PROBLEM REQUIREMENTS:
Exact reproduction of all the data is required, with pictures excluded.

(Stored dataset items)
Start of Block

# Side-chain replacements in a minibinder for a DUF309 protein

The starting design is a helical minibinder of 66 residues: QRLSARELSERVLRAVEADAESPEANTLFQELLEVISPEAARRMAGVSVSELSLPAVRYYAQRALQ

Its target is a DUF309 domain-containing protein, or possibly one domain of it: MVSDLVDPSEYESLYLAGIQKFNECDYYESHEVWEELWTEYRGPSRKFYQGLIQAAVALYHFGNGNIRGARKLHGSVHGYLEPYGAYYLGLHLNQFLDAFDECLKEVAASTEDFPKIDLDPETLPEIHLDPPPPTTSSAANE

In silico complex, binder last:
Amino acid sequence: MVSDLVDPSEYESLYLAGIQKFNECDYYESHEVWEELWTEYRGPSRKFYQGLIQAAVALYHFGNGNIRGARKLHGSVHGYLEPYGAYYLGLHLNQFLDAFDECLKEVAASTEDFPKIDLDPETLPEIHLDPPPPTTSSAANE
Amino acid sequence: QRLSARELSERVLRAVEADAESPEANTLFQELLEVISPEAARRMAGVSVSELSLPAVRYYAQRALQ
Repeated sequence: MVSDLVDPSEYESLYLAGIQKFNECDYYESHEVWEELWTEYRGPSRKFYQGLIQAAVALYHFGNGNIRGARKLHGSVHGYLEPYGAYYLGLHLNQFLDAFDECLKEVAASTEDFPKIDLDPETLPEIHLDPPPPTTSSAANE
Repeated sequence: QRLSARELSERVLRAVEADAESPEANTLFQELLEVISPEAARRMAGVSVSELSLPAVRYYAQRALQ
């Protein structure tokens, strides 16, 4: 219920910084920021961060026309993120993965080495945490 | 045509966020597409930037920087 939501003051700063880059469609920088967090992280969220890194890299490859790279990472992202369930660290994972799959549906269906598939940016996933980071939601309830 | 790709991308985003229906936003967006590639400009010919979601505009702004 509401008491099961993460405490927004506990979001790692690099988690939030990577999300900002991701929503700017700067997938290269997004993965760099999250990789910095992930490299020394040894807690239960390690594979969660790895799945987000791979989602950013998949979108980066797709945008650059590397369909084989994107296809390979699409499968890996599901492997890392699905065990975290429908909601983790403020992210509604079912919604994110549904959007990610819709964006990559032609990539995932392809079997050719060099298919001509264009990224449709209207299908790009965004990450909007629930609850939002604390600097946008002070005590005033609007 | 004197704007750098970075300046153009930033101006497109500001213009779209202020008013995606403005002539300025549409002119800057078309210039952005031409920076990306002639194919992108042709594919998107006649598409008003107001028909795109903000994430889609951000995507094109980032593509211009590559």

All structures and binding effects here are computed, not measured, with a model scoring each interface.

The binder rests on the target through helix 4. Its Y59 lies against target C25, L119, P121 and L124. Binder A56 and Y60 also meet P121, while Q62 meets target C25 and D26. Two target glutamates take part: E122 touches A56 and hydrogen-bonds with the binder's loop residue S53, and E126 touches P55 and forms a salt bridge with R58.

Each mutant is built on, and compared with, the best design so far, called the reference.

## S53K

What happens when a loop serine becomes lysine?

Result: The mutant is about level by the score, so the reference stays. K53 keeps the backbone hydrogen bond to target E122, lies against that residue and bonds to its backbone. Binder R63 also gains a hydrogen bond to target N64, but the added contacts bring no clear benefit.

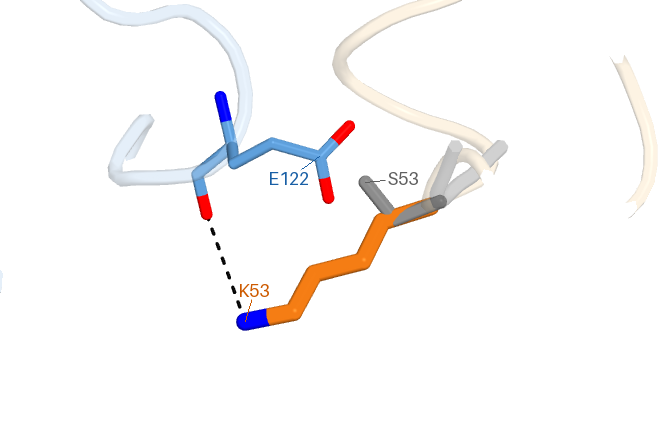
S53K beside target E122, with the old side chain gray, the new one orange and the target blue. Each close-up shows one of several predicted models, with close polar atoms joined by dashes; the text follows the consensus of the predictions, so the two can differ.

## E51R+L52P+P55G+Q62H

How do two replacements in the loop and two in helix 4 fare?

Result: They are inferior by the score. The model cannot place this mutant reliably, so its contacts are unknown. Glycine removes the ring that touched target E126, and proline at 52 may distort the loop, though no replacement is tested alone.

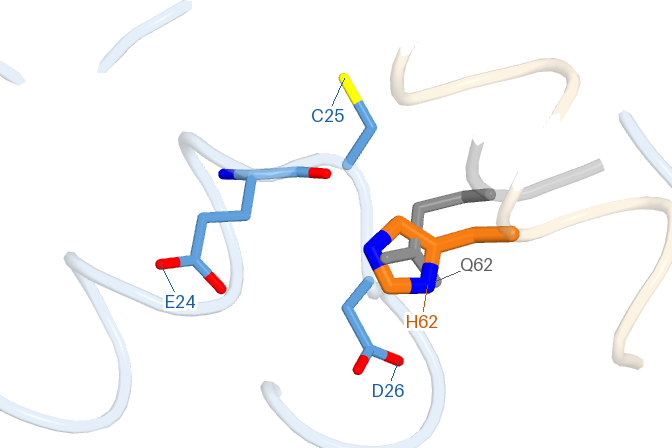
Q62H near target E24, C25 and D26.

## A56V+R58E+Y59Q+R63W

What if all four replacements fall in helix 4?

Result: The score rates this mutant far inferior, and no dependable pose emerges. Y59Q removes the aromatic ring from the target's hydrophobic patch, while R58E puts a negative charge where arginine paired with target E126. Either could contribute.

End of Block

EXERCISE RESPONSE:
# Side-chain replacements in a minibinder for a DUF309 protein

The starting design is a helical minibinder of 66 residues: QRLSARELSERVLRAVEADAESPEANTLFQELLEVISPEAARRMAGVSVSELSLPAVRYYAQRALQ

Its target is a DUF309 domain-containing protein, or possibly one domain of it: MVSDLVDPSEYESLYLAGIQKFNECDYYESHEVWEELWTEYRGPSRKFYQGLIQAAVALYHFGNGNIRGARKLHGSVHGYLEPYGAYYLGLHLNQFLDAFDECLKEVAASTEDFPKIDLDPETLPEIHLDPPPPTTSSAANE

In silico complex, binder last:
Amino acid sequence: MVSDLVDPSEYESLYLAGIQKFNECDYYESHEVWEELWTEYRGPSRKFYQGLIQAAVALYHFGNGNIRGARKLHGSVHGYLEPYGAYYLGLHLNQFLDAFDECLKEVAASTEDFPKIDLDPETLPEIHLDPPPPTTSSAANE
Amino acid sequence: QRLSARELSERVLRAVEADAESPEANTLFQELLEVISPEAARRMAGVSVSELSLPAVRYYAQRALQ
Repeated sequence: MVSDLVDPSEYESLYLAGIQKFNECDYYESHEVWEELWTEYRGPSRKFYQGLIQAAVALYHFGNGNIRGARKLHGSVHGYLEPYGAYYLGLHLNQFLDAFDECLKEVAASTEDFPKIDLDPETLPEIHLDPPPPTTSSAANE
Repeated sequence: QRLSARELSERVLRAVEADAESPEANTLFQELLEVISPEAARRMAGVSVSELSLPAVRYYAQRALQ
């Protein structure tokens, strides 16, 4: 219920910084920021961060026309993120993965080495945490 | 045509966020597409930037920087 939501003051700063880059469609920088967090992280969220890194890299490859790279990472992202369930660290994972799959549906269906598939940016996933980071939601309830 | 790709991308985003229906936003967006590639400009010919979601505009702004 509401008491099961993460405490927004506990979001790692690099988690939030990577999300900002991701929503700017700067997938290269997004993965760099999250990789910095992930490299020394040894807690239960390690594979969660790895799945987000791979989602950013998949979108980066797709945008650059590397369909084989994107296809390979699409499968890996599901492997890392699905065990975290429908909601983790403020992210509604079912919604994110549904959007990610819709964006990559032609990539995932392809079997050719060099298919001509264009990224449709209207299908790009965004990450909007629930609850939002604390600097946008002070005590005033609007 | 004197704007750098970075300046153009930033101006497109500001213009779209202020008013995606403005002539300025549409002119800057078309210039952005031409920076990306002639194919992108042709594919998107006649598409008003107001028909795109903000994430889609951000995507094109980032593509211009590559």

All structures and binding effects here are computed, not measured, with a model scoring each interface.

The binder rests on the target through helix 4. Its Y59 lies against target C25, L119, P121 and L124. Binder A56 and Y60 also meet P121, while Q62 meets target C25 and D26. Two target glutamates take part: E122 touches A56 and hydrogen-bonds with the binder's loop residue S53, and E126 touches P55 and forms a salt bridge with R58.

Each mutant is built on, and compared with, the best design so far, called the reference.

## S53K

What happens when a loop serine becomes lysine?

Result: The mutant is about level by the score, so the reference stays. K53 keeps the backbone hydrogen bond to target E122, lies against that residue and bonds to its backbone. Binder R63 also gains a hydrogen bond to target N64, but the added contacts bring no clear benefit.

S53K beside target E122, with the old side chain gray, the new one orange and the target blue. Each close-up shows one of several predicted models, with close polar atoms joined by dashes; the text follows the consensus of the predictions, so the two can differ.

## E51R+L52P+P55G+Q62H

How do two replacements in the loop and two in helix 4 fare?

Result: They are inferior by the score. The model cannot place this mutant reliably, so its contacts are unknown. Glycine removes the ring that touched target E126, and proline at 52 may distort the loop, though no replacement is tested alone.

Q62H near target E24, C25 and D26.

## A56V+R58E+Y59Q+R63W

What if all four replacements fall in helix 4?

Result: The score rates this mutant far inferior, and no dependable pose emerges. Y59Q removes the aromatic ring from the target's hydrophobic patch, while R58E puts a negative charge where arginine paired with target E126. Either could contribute.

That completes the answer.